▶ **Your objective**:
The whole listing should be retyped word for word, apart from the pictures it holds.
═══
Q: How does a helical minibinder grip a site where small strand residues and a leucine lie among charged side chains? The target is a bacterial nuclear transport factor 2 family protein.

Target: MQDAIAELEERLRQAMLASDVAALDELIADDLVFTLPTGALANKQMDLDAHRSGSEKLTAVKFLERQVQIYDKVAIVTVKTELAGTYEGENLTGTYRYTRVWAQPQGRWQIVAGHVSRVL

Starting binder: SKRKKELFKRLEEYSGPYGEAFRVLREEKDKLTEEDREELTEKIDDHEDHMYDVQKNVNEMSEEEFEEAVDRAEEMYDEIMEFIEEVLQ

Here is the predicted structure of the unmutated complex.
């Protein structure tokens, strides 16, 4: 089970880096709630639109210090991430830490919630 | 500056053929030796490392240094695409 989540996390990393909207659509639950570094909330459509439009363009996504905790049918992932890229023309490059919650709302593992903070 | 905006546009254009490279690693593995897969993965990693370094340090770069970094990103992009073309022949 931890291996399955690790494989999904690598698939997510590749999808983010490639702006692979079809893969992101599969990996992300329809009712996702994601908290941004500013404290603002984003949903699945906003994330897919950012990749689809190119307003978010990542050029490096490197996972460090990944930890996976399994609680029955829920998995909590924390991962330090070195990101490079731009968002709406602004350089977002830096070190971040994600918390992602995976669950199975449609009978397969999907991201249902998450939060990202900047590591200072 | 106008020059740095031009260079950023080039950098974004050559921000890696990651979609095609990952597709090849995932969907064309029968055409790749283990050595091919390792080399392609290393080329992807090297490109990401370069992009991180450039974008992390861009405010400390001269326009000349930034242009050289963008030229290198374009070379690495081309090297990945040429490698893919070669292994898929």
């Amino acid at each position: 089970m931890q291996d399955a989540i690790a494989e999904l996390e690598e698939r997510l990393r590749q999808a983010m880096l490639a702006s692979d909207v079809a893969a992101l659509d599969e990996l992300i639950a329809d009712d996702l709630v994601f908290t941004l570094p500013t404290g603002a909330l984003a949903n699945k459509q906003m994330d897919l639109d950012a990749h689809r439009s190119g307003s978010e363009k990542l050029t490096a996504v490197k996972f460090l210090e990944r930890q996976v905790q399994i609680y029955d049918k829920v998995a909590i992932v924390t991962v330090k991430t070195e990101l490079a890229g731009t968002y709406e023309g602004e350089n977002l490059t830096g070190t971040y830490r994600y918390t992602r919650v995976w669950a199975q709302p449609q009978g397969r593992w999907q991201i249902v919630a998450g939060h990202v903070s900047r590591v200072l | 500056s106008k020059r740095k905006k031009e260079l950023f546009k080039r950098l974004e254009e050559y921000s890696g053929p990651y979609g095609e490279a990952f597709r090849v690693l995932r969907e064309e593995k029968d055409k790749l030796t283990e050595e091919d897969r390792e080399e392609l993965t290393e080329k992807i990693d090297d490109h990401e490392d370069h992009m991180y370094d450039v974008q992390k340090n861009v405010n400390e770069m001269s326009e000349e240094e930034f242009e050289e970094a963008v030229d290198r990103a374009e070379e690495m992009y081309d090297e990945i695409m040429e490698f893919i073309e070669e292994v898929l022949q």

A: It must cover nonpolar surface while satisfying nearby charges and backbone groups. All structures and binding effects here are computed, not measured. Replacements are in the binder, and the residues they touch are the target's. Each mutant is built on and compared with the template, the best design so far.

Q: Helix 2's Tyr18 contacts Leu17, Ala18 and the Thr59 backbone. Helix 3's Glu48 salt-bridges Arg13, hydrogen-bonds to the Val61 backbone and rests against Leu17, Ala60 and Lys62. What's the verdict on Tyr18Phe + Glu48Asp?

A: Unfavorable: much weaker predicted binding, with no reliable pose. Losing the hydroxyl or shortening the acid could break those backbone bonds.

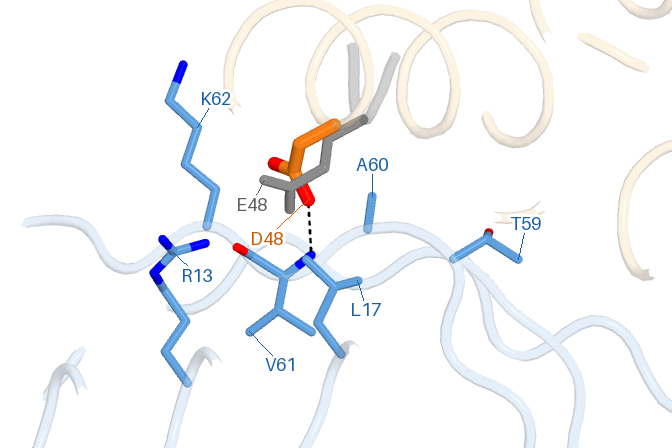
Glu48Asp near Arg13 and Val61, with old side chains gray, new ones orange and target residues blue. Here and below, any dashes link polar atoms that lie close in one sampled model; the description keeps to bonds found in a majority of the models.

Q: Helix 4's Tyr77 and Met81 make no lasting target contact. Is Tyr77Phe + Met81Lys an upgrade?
═══
▶ **Response to this task**:
Q: How does a helical minibinder grip a site where small strand residues and a leucine lie among charged side chains? The target is a bacterial nuclear transport factor 2 family protein.

Target: MQDAIAELEERLRQAMLASDVAALDELIADDLVFTLPTGALANKQMDLDAHRSGSEKLTAVKFLERQVQIYDKVAIVTVKTELAGTYEGENLTGTYRYTRVWAQPQGRWQIVAGHVSRVL

Starting binder: SKRKKELFKRLEEYSGPYGEAFRVLREEKDKLTEEDREELTEKIDDHEDHMYDVQKNVNEMSEEEFEEAVDRAEEMYDEIMEFIEEVLQ

Here is the predicted structure of the unmutated complex.
């Protein structure tokens, strides 16, 4: 089970880096709630639109210090991430830490919630 | 500056053929030796490392240094695409 989540996390990393909207659509639950570094909330459509439009363009996504905790049918992932890229023309490059919650709302593992903070 | 905006546009254009490279690693593995897969993965990693370094340090770069970094990103992009073309022949 931890291996399955690790494989999904690598698939997510590749999808983010490639702006692979079809893969992101599969990996992300329809009712996702994601908290941004500013404290603002984003949903699945906003994330897919950012990749689809190119307003978010990542050029490096490197996972460090990944930890996976399994609680029955829920998995909590924390991962330090070195990101490079731009968002709406602004350089977002830096070190971040994600918390992602995976669950199975449609009978397969999907991201249902998450939060990202900047590591200072 | 106008020059740095031009260079950023080039950098974004050559921000890696990651979609095609990952597709090849995932969907064309029968055409790749283990050595091919390792080399392609290393080329992807090297490109990401370069992009991180450039974008992390861009405010400390001269326009000349930034242009050289963008030229290198374009070379690495081309090297990945040429490698893919070669292994898929």
């Amino acid at each position: 089970m931890q291996d399955a989540i690790a494989e999904l996390e690598e698939r997510l990393r590749q999808a983010m880096l490639a702006s692979d909207v079809a893969a992101l659509d599969e990996l992300i639950a329809d009712d996702l709630v994601f908290t941004l570094p500013t404290g603002a909330l984003a949903n699945k459509q906003m994330d897919l639109d950012a990749h689809r439009s190119g307003s978010e363009k990542l050029t490096a996504v490197k996972f460090l210090e990944r930890q996976v905790q399994i609680y029955d049918k829920v998995a909590i992932v924390t991962v330090k991430t070195e990101l490079a890229g731009t968002y709406e023309g602004e350089n977002l490059t830096g070190t971040y830490r994600y918390t992602r919650v995976w669950a199975q709302p449609q009978g397969r593992w999907q991201i249902v919630a998450g939060h990202v903070s900047r590591v200072l | 500056s106008k020059r740095k905006k031009e260079l950023f546009k080039r950098l974004e254009e050559y921000s890696g053929p990651y979609g095609e490279a990952f597709r090849v690693l995932r969907e064309e593995k029968d055409k790749l030796t283990e050595e091919d897969r390792e080399e392609l993965t290393e080329k992807i990693d090297d490109h990401e490392d370069h992009m991180y370094d450039v974008q992390k340090n861009v405010n400390e770069m001269s326009e000349e240094e930034f242009e050289e970094a963008v030229d290198r990103a374009e070379e690495m992009y081309d090297e990945i695409m040429e490698f893919i073309e070669e292994v898929l022949q």

A: It must cover nonpolar surface while satisfying nearby charges and backbone groups. All structures and binding effects here are computed, not measured. Replacements are in the binder, and the residues they touch are the target's. Each mutant is built on and compared with the template, the best design so far.

Q: Helix 2's Tyr18 contacts Leu17, Ala18 and the Thr59 backbone. Helix 3's Glu48 salt-bridges Arg13, hydrogen-bonds to the Val61 backbone and rests against Leu17, Ala60 and Lys62. What's the verdict on Tyr18Phe + Glu48Asp?

A: Unfavorable: much weaker predicted binding, with no reliable pose. Losing the hydroxyl or shortening the acid could break those backbone bonds.

Glu48Asp near Arg13 and Val61, with old side chains gray, new ones orange and target residues blue. Here and below, any dashes link polar atoms that lie close in one sampled model; the description keeps to bonds found in a majority of the models.

Q: Helix 4's Tyr77 and Met81 make no lasting target contact. Is Tyr77Phe + Met81Lys an upgrade?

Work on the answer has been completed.